What is expected:
Since only part of the material below is wanted, output exactly the lines from the one with "Helix 1 supplies" up to and including the one with "How does E22Q, an".

Given data:
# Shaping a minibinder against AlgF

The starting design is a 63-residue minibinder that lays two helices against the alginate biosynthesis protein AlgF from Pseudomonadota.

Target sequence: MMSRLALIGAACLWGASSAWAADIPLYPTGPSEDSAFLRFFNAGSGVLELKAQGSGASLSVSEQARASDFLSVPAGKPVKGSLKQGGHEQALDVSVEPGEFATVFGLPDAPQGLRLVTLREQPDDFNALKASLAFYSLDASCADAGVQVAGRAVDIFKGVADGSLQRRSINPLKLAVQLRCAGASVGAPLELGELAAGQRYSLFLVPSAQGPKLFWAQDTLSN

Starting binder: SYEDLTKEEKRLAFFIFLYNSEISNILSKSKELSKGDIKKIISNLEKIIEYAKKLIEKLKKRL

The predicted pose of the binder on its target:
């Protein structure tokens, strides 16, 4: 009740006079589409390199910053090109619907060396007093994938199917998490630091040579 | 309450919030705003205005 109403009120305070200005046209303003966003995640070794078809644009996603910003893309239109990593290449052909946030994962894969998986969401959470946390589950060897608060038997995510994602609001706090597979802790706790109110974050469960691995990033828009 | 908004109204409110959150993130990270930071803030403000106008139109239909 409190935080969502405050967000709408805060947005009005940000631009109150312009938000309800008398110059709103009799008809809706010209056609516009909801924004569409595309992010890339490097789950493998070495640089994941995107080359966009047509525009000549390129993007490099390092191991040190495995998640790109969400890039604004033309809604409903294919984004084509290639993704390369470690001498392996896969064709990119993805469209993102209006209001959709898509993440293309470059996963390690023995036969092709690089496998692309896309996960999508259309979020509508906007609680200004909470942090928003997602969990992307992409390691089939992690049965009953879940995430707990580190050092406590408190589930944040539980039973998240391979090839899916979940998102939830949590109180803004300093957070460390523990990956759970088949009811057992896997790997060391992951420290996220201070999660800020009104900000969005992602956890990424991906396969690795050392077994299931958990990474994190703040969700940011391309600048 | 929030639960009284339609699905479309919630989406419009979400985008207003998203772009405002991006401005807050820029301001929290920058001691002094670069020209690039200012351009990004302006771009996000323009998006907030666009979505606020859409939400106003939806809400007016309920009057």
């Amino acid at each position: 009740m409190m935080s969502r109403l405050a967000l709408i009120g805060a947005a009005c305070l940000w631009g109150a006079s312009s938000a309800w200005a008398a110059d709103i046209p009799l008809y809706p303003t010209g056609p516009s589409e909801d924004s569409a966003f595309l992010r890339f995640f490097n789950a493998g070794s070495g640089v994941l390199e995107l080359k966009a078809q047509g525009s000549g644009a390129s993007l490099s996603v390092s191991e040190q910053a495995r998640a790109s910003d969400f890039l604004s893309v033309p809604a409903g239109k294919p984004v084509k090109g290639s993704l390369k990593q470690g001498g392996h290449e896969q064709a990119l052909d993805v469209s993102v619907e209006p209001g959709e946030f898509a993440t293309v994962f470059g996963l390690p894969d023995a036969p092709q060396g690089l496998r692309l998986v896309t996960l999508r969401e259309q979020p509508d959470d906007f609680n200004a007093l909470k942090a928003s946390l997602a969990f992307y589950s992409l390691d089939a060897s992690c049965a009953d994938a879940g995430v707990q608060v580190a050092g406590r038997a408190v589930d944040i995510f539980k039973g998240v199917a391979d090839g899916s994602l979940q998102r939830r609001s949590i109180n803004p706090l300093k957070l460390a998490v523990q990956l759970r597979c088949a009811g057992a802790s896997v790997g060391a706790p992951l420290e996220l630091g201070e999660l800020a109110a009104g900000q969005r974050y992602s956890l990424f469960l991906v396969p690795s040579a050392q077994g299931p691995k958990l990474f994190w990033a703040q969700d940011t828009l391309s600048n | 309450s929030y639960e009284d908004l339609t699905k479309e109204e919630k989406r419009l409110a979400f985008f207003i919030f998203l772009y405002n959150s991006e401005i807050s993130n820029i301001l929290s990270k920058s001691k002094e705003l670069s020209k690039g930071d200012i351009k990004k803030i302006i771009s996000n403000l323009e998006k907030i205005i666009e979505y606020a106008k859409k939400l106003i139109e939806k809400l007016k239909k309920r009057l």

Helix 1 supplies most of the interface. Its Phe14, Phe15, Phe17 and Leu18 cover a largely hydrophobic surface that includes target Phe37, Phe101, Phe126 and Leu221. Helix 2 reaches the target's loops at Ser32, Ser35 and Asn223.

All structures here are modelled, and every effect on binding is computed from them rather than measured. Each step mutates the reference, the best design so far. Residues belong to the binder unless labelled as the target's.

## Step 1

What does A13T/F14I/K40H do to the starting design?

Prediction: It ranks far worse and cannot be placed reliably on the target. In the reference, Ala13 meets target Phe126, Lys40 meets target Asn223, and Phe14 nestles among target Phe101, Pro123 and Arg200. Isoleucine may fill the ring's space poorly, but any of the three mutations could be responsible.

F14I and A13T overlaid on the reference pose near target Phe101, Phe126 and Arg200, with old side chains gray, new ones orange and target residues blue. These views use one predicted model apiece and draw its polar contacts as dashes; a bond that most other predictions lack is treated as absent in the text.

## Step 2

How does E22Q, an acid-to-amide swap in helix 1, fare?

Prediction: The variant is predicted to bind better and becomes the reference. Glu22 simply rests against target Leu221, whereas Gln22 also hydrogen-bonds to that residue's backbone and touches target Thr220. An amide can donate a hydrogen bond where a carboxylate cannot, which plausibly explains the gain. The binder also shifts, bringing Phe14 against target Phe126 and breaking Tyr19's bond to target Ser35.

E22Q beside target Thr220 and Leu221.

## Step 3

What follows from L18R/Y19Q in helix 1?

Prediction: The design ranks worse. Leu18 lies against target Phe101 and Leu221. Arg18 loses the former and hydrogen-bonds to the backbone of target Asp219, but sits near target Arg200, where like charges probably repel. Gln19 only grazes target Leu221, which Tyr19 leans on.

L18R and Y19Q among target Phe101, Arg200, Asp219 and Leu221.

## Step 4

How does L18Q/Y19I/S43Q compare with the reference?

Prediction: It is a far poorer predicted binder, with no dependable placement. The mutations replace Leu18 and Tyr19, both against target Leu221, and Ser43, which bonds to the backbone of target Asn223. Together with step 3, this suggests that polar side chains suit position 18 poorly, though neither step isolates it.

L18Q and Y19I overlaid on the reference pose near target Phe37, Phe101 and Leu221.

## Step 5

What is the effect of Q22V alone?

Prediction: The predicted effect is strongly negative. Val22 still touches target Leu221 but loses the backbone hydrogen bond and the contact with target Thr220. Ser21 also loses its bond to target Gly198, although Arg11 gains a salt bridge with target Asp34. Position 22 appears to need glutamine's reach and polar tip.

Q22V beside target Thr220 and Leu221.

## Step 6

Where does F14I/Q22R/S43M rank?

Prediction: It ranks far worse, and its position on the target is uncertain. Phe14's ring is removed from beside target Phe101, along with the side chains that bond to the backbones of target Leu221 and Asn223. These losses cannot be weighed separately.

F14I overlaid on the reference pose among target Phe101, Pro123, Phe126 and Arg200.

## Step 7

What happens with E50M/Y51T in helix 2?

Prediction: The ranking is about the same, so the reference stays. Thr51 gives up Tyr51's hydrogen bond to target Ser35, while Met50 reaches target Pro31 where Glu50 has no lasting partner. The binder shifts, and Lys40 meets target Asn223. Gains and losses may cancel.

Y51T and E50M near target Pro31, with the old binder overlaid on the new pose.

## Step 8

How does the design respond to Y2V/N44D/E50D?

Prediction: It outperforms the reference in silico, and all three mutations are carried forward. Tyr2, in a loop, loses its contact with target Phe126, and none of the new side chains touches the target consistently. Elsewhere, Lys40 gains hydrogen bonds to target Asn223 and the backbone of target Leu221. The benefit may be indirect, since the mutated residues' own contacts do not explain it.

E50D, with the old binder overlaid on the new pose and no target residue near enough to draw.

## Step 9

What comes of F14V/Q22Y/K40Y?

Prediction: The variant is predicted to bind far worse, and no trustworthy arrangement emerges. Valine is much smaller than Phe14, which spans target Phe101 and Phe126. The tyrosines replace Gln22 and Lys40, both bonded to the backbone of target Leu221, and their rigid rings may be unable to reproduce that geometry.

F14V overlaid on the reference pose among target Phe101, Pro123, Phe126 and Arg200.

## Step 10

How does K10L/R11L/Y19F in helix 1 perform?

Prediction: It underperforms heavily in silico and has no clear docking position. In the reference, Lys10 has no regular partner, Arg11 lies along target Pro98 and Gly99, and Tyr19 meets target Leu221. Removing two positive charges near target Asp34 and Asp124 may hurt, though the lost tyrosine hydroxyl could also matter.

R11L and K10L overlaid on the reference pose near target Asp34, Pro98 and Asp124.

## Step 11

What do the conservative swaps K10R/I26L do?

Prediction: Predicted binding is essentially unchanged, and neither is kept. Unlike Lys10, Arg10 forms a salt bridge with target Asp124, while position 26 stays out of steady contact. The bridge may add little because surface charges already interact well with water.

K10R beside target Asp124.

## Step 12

Solution:
Helix 1 supplies most of the interface. Its Phe14, Phe15, Phe17 and Leu18 cover a largely hydrophobic surface that includes target Phe37, Phe101, Phe126 and Leu221. Helix 2 reaches the target's loops at Ser32, Ser35 and Asn223.

All structures here are modelled, and every effect on binding is computed from them rather than measured. Each step mutates the reference, the best design so far. Residues belong to the binder unless labelled as the target's.

## Step 1

What does A13T/F14I/K40H do to the starting design?

Prediction: It ranks far worse and cannot be placed reliably on the target. In the reference, Ala13 meets target Phe126, Lys40 meets target Asn223, and Phe14 nestles among target Phe101, Pro123 and Arg200. Isoleucine may fill the ring's space poorly, but any of the three mutations could be responsible.

F14I and A13T overlaid on the reference pose near target Phe101, Phe126 and Arg200, with old side chains gray, new ones orange and target residues blue. These views use one predicted model apiece and draw its polar contacts as dashes; a bond that most other predictions lack is treated as absent in the text.

## Step 2

How does E22Q, an acid-to-amide swap in helix 1, fare?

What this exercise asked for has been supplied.